There is now a bipartisan push for a national standard on wipes issues, as Congresswoman Lisa McClain (R-MI) and Congressman Alan Lowenthal (D-CA) have introduced the Protecting Infrastructure and Promoting Environmental Stewardship (PIPES) Act, which would require the U.S. Environmental Protection Agency to establish standards for the flushability of disposable wipes. Companion bipartisan legislation has also been introduced in the Senate as the Wastewater Infrastructure Pollution Prevention and Environmental Safety (WIPPES) Act, S. 3956, a bill that would require the Federal Trade Commission, in consultation with EPA, to issue regulations on “do not flush” labeling requirements.

Lessons from the Trenches
Through our work on PFAS, microplastics, and wipes, we have learned a number of lessons about how to successfully advance important environmental legislation while getting buy-in from an array of stakeholders.

First, partnerships and ongoing dialogue are crucial to success. CASA has worked with the environmental community, industry stakeholders, and regulators at every stage of the process to develop a path that makes sense. Having an open dialogue and working together to identify areas of need has been vital to drafting and ultimately passing all these key legislative initiatives.

Start by taking small steps toward seemingly insurmountable problems. The global scale of plastic pollution, the ubiquity of PFAS, and the pervasive usage of wipes are all daunting, large-scale challenges that don’t have a readily apparent universal solution. We have found that the best approach is to take smaller, more manageable parts of the problem, try to develop consensus around those pieces, and use those elements to take incremental steps towards addressing the larger problem.

Having quality data is crucial. A good solution starts with high-quality underlying data, and gathering that data and properly contextualizing it for stakeholders and policymakers is critical to effective advocacy and identifying solutions.

Finally, reliable science and sound public policy take time to develop. There are no silver bullets, and when dealing with complex subjects like water quality, it can take years before you are able to wrap your head around the scope of the problem, let alone craft an effective solution. CASA’s flushable wipes labeling legislation didn’t pass until the third year it was introduced. CASA spent an entire year working with partners in the NGO community in a PFAS roundtable setting as we talked through concerns and developed the concepts that eventually became California bill AB 2247. However, if you put in the work, and keep moving the ball forward year after year, you can achieve impactful change on important issues.

About the author

Adam D. Link is the Executive Director for CASA. He has more than a decade of experience managing regulatory, legislative, and legal issues for the water and wastewater sector.
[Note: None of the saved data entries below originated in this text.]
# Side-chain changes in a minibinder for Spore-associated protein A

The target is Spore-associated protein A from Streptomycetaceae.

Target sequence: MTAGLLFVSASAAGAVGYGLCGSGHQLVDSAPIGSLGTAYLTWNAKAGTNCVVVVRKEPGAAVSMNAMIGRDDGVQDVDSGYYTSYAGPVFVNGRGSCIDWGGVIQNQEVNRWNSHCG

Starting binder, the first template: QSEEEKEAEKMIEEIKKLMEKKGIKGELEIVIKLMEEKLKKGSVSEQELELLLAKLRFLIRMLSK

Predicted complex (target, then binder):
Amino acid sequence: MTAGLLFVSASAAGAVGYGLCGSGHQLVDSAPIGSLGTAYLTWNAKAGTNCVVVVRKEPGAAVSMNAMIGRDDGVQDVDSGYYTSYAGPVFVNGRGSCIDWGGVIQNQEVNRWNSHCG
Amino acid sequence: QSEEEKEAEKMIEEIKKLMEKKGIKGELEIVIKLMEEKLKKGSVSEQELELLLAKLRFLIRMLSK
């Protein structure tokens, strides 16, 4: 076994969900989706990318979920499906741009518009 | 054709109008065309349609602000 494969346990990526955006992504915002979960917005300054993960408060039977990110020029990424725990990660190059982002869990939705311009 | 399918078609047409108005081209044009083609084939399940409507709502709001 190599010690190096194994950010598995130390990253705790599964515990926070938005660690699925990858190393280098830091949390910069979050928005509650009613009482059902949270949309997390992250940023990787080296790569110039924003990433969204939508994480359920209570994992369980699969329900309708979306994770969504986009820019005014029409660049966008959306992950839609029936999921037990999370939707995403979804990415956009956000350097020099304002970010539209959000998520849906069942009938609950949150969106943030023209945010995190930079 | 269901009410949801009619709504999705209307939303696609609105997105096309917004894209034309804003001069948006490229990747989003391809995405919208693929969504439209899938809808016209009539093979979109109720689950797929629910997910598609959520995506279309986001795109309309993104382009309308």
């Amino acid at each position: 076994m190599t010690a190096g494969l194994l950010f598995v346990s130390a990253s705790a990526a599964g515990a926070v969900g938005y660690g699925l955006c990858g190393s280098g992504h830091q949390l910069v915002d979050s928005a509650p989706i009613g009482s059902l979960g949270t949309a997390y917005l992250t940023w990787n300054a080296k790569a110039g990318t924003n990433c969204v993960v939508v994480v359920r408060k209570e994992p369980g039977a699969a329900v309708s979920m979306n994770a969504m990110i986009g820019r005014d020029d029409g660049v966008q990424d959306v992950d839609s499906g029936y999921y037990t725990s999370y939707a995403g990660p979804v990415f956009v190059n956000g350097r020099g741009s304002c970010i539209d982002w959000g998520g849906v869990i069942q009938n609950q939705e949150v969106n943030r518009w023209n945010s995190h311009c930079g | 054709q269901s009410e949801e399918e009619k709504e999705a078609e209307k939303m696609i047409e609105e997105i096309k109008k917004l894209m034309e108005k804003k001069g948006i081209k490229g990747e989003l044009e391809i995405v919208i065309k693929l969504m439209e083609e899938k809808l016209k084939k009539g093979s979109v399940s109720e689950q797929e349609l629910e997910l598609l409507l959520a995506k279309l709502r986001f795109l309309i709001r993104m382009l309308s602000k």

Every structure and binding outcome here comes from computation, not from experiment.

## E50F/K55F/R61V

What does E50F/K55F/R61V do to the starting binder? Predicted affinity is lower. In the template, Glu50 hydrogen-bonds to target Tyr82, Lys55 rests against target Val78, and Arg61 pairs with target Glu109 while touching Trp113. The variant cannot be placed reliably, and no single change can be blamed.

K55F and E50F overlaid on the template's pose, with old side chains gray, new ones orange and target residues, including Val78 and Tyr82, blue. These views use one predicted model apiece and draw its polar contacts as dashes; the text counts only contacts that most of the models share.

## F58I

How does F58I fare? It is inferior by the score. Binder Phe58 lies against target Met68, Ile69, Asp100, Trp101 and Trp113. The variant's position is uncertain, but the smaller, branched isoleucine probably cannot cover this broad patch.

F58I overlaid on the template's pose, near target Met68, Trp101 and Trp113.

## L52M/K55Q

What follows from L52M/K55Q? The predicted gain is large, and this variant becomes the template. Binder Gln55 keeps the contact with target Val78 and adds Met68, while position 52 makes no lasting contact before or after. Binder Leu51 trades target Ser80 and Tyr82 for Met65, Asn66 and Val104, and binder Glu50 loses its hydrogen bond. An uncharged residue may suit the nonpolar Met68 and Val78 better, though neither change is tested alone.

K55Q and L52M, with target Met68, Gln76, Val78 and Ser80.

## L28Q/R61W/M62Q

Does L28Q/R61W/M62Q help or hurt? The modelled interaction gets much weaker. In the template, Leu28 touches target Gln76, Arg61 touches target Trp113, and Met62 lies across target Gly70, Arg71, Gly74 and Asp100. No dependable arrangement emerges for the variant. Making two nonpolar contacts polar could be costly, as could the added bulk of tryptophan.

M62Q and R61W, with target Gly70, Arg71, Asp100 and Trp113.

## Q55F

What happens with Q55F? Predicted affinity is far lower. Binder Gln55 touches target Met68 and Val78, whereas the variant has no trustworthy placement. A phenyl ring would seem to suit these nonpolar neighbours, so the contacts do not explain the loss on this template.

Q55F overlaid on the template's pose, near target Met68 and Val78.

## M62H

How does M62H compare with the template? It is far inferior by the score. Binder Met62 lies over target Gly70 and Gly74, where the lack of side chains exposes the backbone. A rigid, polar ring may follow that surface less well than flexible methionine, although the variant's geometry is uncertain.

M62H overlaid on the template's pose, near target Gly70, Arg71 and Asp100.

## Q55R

He is responsible for leading the association and ensuring that CASA fulfills its mission of providing trusted information and advocacy on behalf of California clean water agencies. He holds degrees from the University of California, Santa Barbara, and University of the Pacific, McGeorge School of Law.

About the company
The California Association of Sanitation Agencies (CASA) has served as the leading voice for clean water agencies on regulatory, legislative, and legal issues for more than 60 years. CASA represents more than 125 local public agencies engaged in the collection, treatment, and recycling of wastewater and biosolids, and its agencies are leaders in sustainability and utilization of renewable resources. Throughout its history, CASA has been proactive in addressing major issues facing the sector through legislation and regulatory actions.